COVID stretches on and on. It even seems to be getting worse in this “new” COVID year of 2021. The vaccine has been available for a few months when school begins again and we’re proud that we’ve stayed open and in-person for classes since returning in the fall of 2020. No one in our small community has had a “bad” case of the illness, and R-MA has been largely unscathed (if growing pretty tired of the masks and shots). But outside our campus community, there are now deaths and they are mounting. Eventually, I mandate that employees receive the vaccine unless they request a waiver for medical or faith reasons. A few of these requests are made and all are granted, but there are those who believe the vaccine is dangerous or morally wrong to accept and, to my sadness, some of those people choose to leave. Tom tells me he will soon be one of those - he loves working at R-MA, but believes I was wrong to make the vaccine mandatory, and I’m filled with the sadness of knowing my friend will leave us because of a decision I’ve made.
Within a day or so, he’s back. “I can’t stand it. I love it here and I’ll get the vaccine, so I can stay,” he says. I believe Tom got the vaccine that week, but on the following Saturday, his grandson came to visit him for the weekend and Tom contracted COVID-19. He would soon be hospitalized and battle the virus for about two weeks until October 5, 2021, when like too many others around the world, Tom Riley passed away.
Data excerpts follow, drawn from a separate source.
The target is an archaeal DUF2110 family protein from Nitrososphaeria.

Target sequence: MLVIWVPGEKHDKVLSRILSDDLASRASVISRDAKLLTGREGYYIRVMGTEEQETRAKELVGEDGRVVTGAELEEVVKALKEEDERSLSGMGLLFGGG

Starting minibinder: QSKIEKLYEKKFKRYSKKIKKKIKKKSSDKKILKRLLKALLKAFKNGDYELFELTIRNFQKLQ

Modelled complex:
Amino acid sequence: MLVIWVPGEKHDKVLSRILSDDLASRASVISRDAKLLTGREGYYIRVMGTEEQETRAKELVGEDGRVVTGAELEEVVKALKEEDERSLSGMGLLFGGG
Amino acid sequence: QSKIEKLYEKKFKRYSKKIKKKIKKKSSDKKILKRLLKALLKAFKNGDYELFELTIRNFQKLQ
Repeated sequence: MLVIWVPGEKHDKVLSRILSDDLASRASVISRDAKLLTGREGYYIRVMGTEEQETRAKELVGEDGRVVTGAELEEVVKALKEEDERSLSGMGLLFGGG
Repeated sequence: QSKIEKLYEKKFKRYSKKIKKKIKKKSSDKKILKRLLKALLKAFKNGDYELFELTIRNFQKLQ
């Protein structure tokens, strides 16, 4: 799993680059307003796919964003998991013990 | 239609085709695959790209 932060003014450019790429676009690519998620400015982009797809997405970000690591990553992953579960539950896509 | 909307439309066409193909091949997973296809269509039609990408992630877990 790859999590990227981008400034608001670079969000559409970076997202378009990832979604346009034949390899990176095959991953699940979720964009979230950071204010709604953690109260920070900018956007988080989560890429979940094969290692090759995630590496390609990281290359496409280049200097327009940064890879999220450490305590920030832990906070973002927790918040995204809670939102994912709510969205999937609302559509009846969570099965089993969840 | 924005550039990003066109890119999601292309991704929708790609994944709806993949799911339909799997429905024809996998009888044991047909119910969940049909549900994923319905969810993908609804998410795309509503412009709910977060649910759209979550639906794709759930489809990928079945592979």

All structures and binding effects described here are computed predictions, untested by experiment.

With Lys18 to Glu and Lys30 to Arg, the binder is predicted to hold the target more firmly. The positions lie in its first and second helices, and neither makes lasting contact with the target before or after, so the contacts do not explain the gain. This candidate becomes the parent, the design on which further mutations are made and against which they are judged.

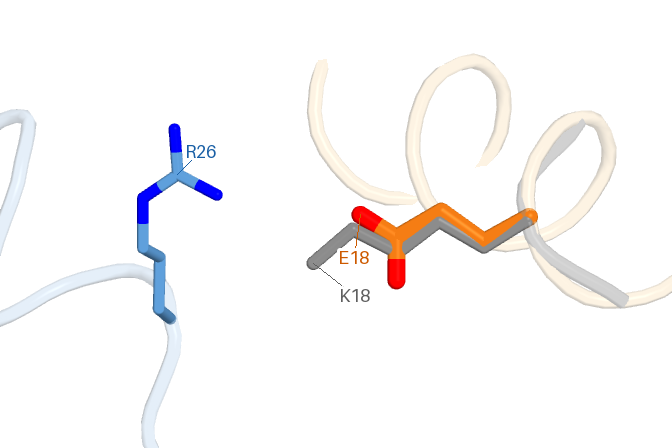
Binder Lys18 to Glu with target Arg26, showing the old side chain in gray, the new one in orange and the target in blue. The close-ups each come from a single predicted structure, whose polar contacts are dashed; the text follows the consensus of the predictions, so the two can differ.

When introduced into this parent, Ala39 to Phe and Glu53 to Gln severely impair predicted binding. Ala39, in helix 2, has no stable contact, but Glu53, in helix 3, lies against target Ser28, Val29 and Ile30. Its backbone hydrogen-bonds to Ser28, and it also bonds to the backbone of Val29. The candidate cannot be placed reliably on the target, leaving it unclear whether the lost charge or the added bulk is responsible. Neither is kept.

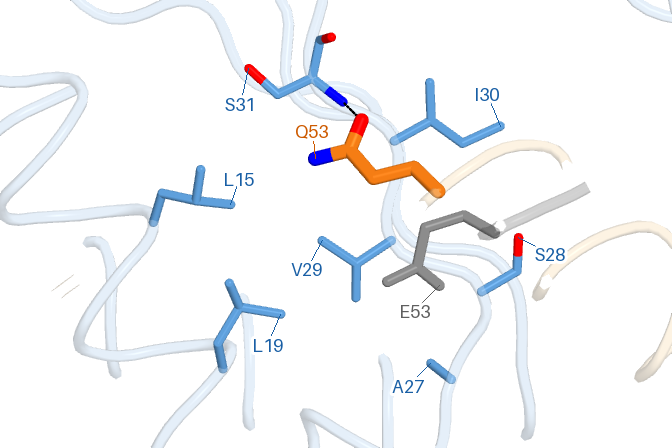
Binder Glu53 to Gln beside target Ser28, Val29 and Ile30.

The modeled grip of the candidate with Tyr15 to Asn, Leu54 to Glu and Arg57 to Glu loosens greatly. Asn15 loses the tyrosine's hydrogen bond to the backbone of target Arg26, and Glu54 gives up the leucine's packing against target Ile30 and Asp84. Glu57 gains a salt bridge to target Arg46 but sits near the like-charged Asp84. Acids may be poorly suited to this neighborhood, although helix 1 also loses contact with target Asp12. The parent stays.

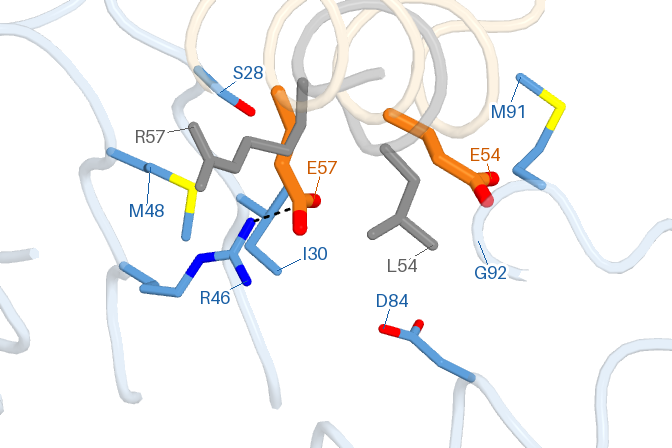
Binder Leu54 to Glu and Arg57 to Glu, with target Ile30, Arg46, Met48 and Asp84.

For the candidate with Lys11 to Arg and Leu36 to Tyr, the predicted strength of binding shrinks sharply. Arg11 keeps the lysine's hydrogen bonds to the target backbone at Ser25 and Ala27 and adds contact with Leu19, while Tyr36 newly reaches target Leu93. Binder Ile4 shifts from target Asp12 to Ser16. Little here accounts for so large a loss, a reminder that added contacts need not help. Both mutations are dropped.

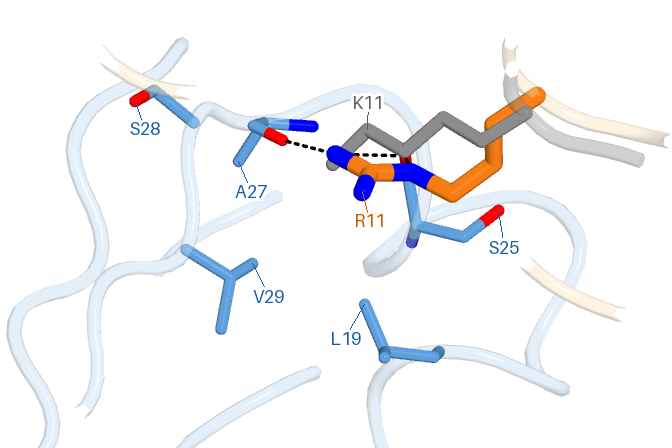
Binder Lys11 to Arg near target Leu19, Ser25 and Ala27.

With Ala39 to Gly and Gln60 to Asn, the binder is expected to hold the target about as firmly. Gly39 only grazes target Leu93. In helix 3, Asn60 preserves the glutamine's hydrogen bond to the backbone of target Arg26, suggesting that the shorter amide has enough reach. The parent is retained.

Tom’s family asked us to fully support his funeral, and several of us went to a Winchester funeral home for his memorial service. His family fills the first several rows and there’s a lot of crying. I am grateful to see past employees of the Academy in the crowd, and then our Chaplain begins the service. Josh Orndorff speaks kindly of a man he knew and respected. Then he calls on the Cadet Corps Chaplain to read a scripture passage, followed by the Corps Commander. These are young men who slept safely under Tom’s guardianship and their words are powerful to me. I make brief remarks as well and then, with the rest of the R-MA Honor Guard provided for this event, the crowd moves outside to await the arrival of the coffin on the most amazing conveyance I’ve ever seen at a funeral: Tom has asked to be carried to his final resting place inside a glass hearse pulled by a motorcycle. No one who knows Tom is surprised at this selection, but there’s a shortage of men to carry the coffin to the hearse...it is not clear whether the pallbearers are absent or if there is a communication error, but several of us assemble informally and load the coffin into the hearse.
We drive in a solemn procession across town to the Mount Hebron Cemetery and the funeral party assembles beside the grave. It is clear that, again, there are not people assigned carry the coffin forward, so then-Commandant Lt Col Mike Starling, USMC (Ret) ‘88, several of the Honor Guard cadets, and I carry Tom to his grave. It is simultaneously one of the saddest and proudest moments I have ever experienced. Tom worked so hard. He defended our country and guarded our boys while they slept. He cajoled and counseled hundreds of them with his unique brand of humor and discipline. He stood in that window by the stairwell for thousands of mornings, giving so many of us one more indication that today would be a good day at R-MA.
In the ways he lived and loved and worked and died: Tom Riley lived a life of meaning and success. We miss you, Tom, and we remember what you taught us.